ABOUT THIS TASK: Reproduce exactly only the lines from the line that holds "The candidate could" to the line that holds "Heavy R59, in", inclusive, in the listing below, and please leave out every picture.

# # # # #

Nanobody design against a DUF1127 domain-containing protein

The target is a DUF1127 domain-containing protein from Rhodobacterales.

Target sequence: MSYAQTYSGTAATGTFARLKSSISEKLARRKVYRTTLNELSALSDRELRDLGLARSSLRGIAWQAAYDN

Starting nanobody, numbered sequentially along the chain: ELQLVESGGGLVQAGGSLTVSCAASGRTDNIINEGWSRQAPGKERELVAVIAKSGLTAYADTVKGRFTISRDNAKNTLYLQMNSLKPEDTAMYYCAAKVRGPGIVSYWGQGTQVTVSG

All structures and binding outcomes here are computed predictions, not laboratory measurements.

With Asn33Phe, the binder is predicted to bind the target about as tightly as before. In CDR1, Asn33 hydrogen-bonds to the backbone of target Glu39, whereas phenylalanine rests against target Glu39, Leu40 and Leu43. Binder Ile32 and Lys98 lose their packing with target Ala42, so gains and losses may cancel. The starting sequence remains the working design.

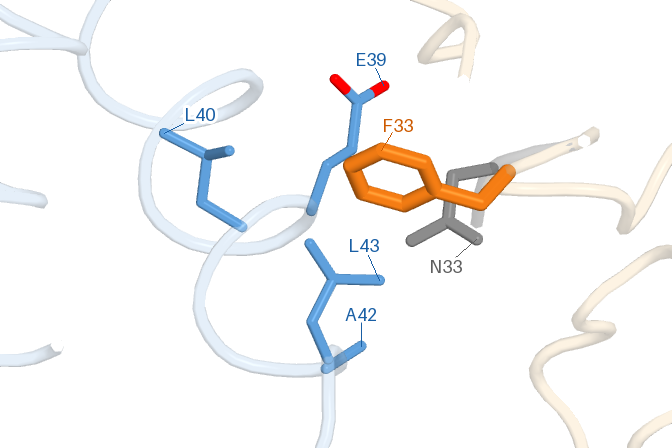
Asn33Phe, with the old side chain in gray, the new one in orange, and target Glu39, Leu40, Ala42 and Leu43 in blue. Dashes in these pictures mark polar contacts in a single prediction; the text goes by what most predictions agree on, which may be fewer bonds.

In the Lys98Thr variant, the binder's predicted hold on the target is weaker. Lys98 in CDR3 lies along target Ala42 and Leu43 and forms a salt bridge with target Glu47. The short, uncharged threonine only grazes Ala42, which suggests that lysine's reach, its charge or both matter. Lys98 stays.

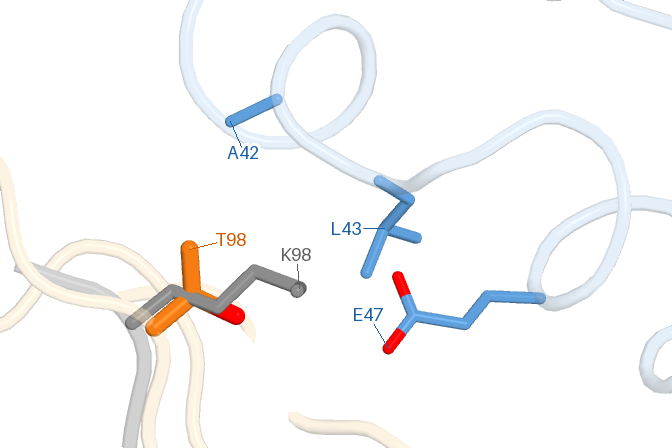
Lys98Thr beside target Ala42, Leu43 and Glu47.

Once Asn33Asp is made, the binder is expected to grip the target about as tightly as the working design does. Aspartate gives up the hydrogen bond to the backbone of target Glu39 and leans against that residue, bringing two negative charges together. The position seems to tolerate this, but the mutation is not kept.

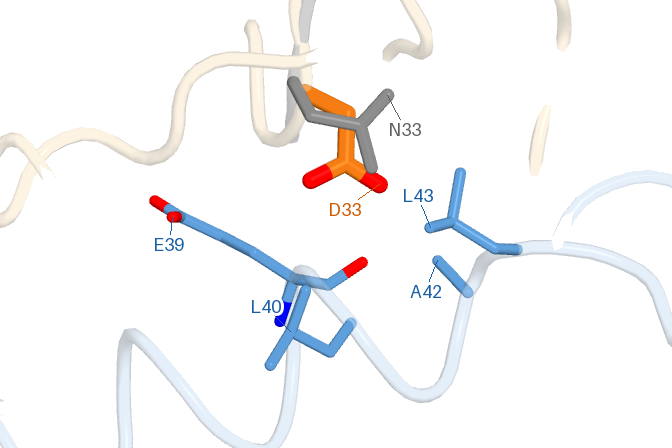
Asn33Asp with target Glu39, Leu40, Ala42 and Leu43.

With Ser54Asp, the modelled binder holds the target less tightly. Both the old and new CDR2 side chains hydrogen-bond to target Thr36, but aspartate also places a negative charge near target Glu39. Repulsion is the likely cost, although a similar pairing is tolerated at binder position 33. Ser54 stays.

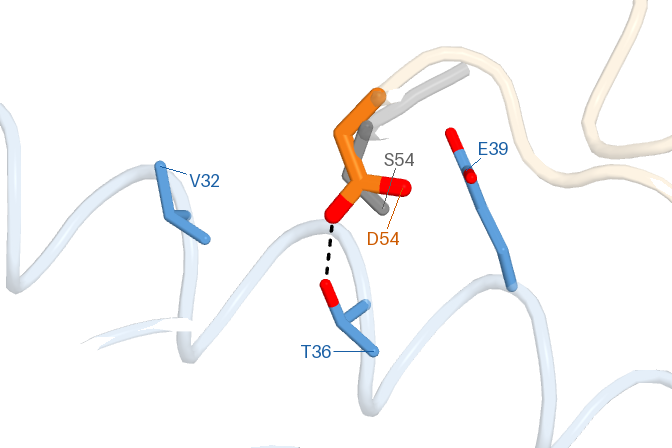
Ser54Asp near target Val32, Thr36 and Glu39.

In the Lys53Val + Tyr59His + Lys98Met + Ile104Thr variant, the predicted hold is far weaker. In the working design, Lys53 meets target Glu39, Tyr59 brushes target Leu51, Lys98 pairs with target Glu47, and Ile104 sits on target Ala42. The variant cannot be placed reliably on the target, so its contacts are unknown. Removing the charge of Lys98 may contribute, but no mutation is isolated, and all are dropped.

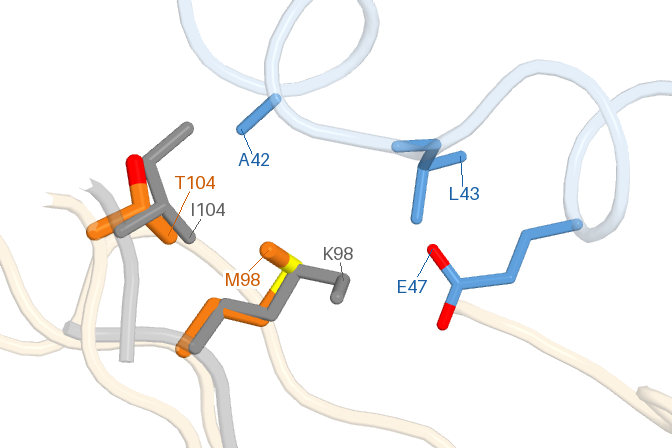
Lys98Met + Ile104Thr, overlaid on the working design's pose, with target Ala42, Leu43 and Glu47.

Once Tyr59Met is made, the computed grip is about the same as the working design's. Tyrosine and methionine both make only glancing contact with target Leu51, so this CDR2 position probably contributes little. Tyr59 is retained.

# # # # #

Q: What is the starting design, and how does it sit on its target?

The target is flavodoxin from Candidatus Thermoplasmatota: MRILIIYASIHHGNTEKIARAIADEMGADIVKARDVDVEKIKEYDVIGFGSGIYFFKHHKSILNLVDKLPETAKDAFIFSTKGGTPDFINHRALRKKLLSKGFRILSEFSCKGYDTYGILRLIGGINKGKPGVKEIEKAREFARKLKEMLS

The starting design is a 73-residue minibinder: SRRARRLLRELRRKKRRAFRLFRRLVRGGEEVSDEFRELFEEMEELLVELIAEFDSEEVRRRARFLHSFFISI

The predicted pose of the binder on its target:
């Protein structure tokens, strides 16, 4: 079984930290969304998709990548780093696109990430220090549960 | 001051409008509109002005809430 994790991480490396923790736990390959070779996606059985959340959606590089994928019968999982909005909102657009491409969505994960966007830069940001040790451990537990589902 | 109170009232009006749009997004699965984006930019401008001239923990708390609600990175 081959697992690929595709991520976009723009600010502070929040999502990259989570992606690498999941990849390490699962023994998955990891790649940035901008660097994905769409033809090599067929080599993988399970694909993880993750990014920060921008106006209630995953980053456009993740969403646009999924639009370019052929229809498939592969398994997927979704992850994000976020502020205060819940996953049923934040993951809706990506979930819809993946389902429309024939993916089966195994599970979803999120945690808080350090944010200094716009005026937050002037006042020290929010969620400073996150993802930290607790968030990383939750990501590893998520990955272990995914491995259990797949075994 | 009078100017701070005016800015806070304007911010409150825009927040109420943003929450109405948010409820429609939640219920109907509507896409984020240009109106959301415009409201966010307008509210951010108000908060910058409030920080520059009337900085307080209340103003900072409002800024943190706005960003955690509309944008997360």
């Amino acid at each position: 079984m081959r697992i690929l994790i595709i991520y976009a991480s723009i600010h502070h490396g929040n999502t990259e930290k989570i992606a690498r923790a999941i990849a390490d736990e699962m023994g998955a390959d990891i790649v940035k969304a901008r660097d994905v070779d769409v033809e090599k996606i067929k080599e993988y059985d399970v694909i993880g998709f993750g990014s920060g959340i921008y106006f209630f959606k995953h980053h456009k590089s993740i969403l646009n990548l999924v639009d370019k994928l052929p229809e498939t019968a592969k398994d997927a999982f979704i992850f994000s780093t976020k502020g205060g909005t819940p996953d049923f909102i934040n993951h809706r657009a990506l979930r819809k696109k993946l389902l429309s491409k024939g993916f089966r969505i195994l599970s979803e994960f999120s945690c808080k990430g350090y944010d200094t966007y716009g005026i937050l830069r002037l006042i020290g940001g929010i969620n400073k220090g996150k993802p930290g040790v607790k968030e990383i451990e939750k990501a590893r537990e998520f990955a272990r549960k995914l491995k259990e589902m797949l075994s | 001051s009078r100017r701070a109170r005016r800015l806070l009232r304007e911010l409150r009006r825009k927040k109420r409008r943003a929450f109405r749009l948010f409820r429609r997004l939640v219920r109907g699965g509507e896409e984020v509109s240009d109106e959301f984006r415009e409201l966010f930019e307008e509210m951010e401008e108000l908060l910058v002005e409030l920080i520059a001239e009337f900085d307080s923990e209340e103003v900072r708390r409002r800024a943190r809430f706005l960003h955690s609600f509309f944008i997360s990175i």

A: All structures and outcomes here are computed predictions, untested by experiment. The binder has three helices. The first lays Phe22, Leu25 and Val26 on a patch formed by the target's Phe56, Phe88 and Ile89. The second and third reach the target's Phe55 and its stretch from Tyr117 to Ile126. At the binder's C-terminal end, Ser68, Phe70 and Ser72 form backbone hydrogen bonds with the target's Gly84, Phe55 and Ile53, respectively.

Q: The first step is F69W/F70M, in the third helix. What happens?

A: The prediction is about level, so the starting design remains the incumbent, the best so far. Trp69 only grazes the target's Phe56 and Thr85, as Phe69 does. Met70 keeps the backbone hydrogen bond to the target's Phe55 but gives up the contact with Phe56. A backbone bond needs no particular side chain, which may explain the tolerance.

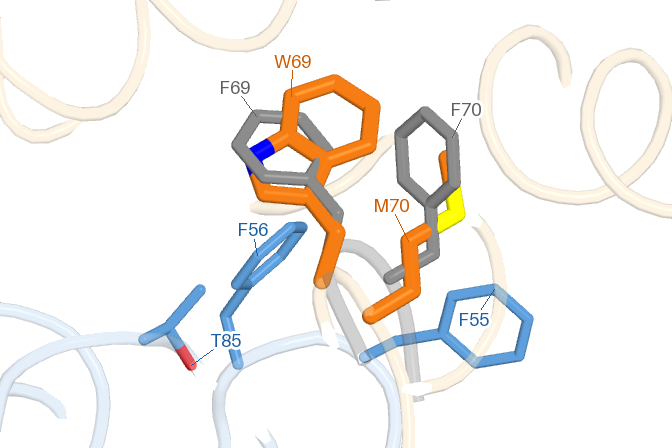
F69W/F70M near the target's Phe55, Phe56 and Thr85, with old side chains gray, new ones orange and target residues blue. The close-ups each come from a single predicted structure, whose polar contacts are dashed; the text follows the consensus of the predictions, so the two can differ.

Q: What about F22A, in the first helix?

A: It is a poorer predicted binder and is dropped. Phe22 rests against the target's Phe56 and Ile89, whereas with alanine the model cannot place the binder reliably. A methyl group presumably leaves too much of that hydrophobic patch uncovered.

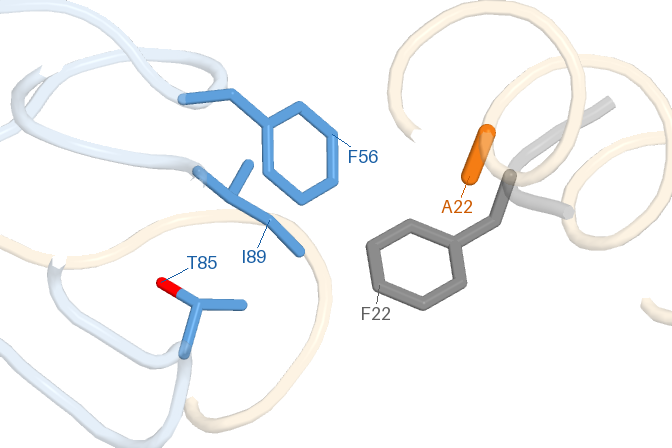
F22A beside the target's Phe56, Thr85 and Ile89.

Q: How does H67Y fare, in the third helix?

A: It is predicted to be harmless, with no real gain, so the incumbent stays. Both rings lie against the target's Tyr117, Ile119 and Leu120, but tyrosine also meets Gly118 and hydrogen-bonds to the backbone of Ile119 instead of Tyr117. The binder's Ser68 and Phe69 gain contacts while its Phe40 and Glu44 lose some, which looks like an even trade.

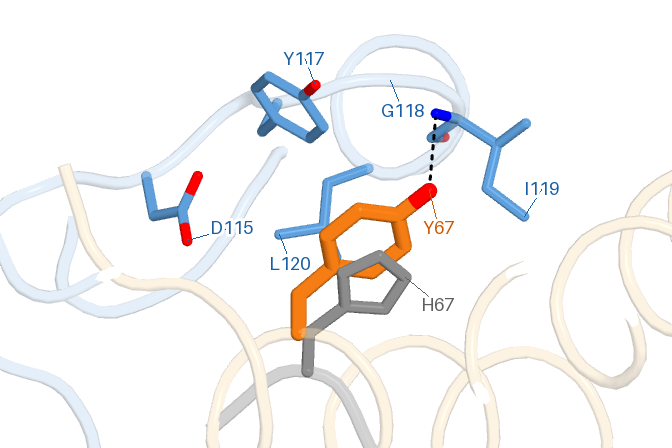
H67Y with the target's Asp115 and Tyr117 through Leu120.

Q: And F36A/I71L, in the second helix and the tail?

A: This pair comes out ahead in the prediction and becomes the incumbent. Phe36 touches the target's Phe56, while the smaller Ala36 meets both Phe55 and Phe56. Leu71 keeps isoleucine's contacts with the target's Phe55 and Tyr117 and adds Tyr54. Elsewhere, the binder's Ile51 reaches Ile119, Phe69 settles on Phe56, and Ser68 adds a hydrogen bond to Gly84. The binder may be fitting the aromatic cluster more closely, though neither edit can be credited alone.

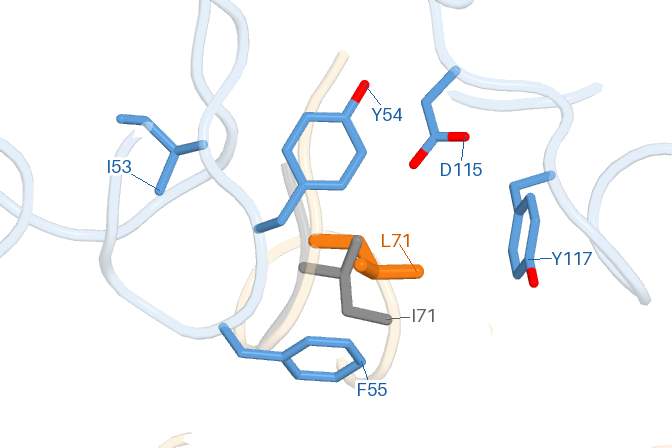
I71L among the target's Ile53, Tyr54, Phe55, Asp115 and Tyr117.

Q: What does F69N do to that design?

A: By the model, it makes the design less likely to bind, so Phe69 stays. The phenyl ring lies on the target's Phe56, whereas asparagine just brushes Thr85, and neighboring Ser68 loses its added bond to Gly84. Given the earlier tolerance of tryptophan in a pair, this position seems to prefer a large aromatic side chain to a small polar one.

# # # # #

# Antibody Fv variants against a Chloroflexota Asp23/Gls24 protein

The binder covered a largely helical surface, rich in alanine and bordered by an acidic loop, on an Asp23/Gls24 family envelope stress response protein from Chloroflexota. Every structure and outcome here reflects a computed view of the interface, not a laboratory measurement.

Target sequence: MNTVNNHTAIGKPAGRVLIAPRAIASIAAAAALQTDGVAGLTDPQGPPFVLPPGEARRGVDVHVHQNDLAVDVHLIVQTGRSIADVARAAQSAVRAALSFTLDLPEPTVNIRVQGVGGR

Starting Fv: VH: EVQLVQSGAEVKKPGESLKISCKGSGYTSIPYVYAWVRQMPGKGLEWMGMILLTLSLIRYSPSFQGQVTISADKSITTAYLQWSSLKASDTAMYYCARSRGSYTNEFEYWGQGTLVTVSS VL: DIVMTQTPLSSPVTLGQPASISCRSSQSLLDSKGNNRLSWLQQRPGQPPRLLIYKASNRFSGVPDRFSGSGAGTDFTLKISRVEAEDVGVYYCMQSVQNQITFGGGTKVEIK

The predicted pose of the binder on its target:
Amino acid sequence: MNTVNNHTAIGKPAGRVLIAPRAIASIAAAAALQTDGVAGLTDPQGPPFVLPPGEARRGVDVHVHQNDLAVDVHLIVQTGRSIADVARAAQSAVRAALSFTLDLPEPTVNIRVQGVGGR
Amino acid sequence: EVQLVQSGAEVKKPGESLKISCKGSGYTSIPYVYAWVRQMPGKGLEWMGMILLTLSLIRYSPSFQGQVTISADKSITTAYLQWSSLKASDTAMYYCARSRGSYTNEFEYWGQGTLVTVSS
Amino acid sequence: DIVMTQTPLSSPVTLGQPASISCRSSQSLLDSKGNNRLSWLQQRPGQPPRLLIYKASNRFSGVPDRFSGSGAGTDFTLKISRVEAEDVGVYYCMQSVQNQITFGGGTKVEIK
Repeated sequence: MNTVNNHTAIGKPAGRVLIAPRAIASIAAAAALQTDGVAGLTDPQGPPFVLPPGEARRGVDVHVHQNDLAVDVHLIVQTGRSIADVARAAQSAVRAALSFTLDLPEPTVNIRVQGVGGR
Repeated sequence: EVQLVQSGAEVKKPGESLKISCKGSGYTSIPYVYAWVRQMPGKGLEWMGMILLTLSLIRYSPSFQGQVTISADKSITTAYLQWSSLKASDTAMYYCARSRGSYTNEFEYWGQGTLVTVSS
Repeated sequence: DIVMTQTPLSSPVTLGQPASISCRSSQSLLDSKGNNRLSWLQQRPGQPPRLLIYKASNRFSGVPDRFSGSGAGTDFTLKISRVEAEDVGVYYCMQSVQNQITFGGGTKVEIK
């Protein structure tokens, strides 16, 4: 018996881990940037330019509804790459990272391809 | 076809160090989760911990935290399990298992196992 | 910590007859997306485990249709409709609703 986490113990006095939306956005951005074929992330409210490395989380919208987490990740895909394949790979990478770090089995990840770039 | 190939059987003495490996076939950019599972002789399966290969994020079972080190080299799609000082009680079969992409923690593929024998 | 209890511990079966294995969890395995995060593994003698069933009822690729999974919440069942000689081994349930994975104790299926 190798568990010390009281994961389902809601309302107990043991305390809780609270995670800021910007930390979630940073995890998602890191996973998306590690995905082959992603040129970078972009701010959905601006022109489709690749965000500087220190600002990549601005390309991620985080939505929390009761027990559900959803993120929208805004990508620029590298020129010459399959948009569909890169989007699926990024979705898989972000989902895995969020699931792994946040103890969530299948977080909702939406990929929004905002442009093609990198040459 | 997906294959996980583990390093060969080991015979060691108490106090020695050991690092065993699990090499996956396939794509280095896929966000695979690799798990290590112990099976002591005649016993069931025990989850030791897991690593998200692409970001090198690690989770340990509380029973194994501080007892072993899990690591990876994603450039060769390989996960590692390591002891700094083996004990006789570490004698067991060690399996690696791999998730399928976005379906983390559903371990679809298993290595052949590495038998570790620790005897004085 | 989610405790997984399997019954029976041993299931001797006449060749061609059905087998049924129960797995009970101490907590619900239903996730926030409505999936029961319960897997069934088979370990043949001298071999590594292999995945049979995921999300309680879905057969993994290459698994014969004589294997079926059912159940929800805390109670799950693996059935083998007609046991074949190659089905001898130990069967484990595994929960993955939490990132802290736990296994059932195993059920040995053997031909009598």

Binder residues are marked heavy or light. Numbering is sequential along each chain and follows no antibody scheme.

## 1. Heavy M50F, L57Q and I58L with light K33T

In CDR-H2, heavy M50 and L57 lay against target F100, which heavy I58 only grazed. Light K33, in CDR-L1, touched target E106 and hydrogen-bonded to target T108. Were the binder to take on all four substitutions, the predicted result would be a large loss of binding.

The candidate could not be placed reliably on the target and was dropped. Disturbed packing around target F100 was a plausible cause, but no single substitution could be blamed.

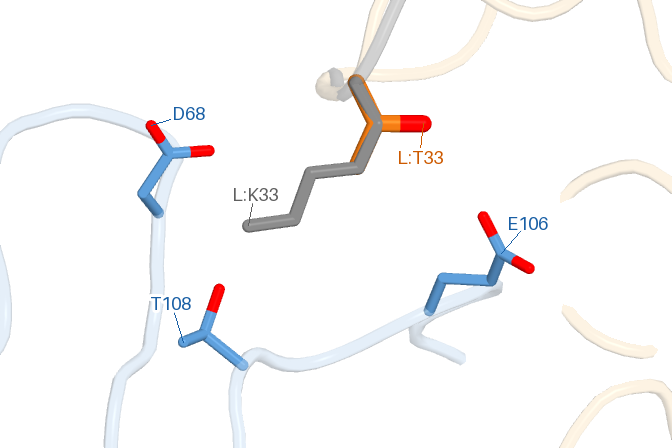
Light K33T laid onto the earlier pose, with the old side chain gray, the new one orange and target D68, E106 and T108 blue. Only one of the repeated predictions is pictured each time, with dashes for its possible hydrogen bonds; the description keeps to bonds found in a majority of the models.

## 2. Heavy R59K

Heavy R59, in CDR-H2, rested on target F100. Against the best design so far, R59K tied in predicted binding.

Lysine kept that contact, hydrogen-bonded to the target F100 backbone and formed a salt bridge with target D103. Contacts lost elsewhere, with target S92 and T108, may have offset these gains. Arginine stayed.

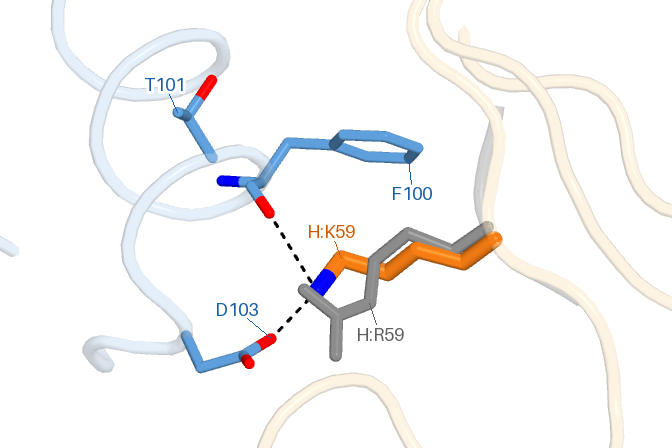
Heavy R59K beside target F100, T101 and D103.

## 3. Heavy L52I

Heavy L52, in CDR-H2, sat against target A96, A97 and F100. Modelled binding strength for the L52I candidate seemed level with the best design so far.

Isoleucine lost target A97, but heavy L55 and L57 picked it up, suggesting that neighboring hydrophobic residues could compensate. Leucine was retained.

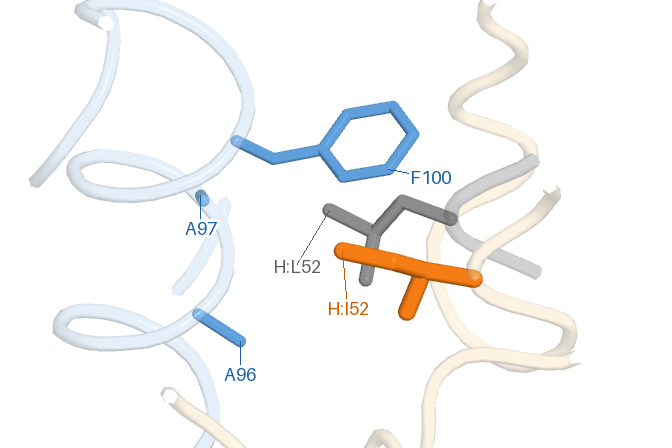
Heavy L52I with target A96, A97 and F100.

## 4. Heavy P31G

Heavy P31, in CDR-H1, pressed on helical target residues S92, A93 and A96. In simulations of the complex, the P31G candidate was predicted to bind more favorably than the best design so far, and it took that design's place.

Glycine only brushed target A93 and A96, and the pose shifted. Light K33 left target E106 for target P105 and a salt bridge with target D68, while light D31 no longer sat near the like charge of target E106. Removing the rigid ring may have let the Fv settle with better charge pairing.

# # # # #

EXERCISE RESULT:
The candidate could not be placed reliably on the target and was dropped. Disturbed packing around target F100 was a plausible cause, but no single substitution could be blamed.

Light K33T laid onto the earlier pose, with the old side chain gray, the new one orange and target D68, E106 and T108 blue. Only one of the repeated predictions is pictured each time, with dashes for its possible hydrogen bonds; the description keeps to bonds found in a majority of the models.

## 2. Heavy R59K

Heavy R59, in CDR-H2, rested on target F100. Against the best design so far, R59K tied in predicted binding.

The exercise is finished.